#### [Task objective]
For the records that follow, please set down exactly the lines between the one holding "F63H has a negative" and the one holding "## Q56Y and A66Q", inclusive, and only those.

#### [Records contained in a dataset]
== Segment start ==

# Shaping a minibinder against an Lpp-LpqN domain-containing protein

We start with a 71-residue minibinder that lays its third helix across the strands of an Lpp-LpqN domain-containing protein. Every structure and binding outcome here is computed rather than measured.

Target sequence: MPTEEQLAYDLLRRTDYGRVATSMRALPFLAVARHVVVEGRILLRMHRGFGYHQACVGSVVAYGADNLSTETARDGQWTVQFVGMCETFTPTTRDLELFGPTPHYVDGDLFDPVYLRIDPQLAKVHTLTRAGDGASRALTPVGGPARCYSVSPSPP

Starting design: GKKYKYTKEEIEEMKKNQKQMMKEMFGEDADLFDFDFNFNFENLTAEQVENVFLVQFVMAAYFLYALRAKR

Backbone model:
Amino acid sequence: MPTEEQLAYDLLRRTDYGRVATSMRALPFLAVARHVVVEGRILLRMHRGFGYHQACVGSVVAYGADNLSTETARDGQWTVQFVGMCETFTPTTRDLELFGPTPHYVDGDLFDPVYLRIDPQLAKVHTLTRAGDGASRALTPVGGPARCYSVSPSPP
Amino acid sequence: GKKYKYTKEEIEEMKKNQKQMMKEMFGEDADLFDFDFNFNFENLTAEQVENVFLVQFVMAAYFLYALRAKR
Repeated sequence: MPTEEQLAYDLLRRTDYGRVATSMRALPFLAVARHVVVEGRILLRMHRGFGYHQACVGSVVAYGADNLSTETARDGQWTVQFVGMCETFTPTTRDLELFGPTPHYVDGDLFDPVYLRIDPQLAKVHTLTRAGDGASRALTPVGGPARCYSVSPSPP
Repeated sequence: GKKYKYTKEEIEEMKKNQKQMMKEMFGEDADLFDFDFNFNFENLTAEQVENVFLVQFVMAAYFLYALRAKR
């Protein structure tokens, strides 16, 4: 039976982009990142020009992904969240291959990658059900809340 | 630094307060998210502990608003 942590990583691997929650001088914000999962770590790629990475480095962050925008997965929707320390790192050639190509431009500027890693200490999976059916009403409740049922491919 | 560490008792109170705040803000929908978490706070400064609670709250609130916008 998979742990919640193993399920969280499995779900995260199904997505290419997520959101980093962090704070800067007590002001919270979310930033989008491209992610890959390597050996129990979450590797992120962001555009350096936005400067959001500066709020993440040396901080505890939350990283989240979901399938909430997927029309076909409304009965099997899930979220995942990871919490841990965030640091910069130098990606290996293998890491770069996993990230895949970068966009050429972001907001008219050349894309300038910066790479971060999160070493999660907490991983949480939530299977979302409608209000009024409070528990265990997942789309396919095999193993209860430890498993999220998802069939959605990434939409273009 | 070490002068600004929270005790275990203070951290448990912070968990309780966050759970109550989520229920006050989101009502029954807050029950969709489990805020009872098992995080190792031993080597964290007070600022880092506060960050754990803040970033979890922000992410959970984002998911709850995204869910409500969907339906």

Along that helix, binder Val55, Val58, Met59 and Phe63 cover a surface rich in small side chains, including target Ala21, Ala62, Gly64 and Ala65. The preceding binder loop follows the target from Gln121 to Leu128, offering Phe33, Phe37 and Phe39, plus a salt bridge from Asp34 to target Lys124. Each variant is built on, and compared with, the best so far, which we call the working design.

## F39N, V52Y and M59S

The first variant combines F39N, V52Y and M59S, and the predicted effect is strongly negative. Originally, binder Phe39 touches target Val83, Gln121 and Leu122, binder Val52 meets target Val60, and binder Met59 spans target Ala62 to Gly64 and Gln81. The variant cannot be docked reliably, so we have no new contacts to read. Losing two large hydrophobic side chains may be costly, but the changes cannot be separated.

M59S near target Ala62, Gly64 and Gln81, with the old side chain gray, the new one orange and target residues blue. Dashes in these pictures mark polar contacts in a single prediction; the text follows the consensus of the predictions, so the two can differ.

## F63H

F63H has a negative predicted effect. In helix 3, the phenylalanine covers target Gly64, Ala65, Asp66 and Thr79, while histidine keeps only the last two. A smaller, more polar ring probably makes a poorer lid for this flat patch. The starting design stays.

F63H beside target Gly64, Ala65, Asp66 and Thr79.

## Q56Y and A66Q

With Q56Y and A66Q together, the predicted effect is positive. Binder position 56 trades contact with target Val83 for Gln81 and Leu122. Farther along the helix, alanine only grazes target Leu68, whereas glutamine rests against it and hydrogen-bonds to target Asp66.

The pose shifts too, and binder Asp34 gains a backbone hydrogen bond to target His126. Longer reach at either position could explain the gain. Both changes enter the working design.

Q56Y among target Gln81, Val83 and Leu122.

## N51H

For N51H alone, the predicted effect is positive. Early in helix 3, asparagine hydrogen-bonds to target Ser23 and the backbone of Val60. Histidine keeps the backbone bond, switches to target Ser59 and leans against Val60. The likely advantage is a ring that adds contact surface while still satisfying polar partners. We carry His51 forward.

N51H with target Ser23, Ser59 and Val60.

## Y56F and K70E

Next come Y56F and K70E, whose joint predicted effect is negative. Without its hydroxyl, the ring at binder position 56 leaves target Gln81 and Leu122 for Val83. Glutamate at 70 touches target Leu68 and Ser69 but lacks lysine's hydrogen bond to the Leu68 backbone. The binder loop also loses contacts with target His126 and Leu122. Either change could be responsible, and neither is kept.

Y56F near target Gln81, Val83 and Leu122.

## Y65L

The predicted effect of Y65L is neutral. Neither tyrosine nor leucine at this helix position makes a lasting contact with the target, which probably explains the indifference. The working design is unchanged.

== Segment end ==

#### [Response box]
F63H has a negative predicted effect. In helix 3, the phenylalanine covers target Gly64, Ala65, Asp66 and Thr79, while histidine keeps only the last two. A smaller, more polar ring probably makes a poorer lid for this flat patch. The starting design stays.

F63H beside target Gly64, Ala65, Asp66 and Thr79.

## Q56Y and A66Q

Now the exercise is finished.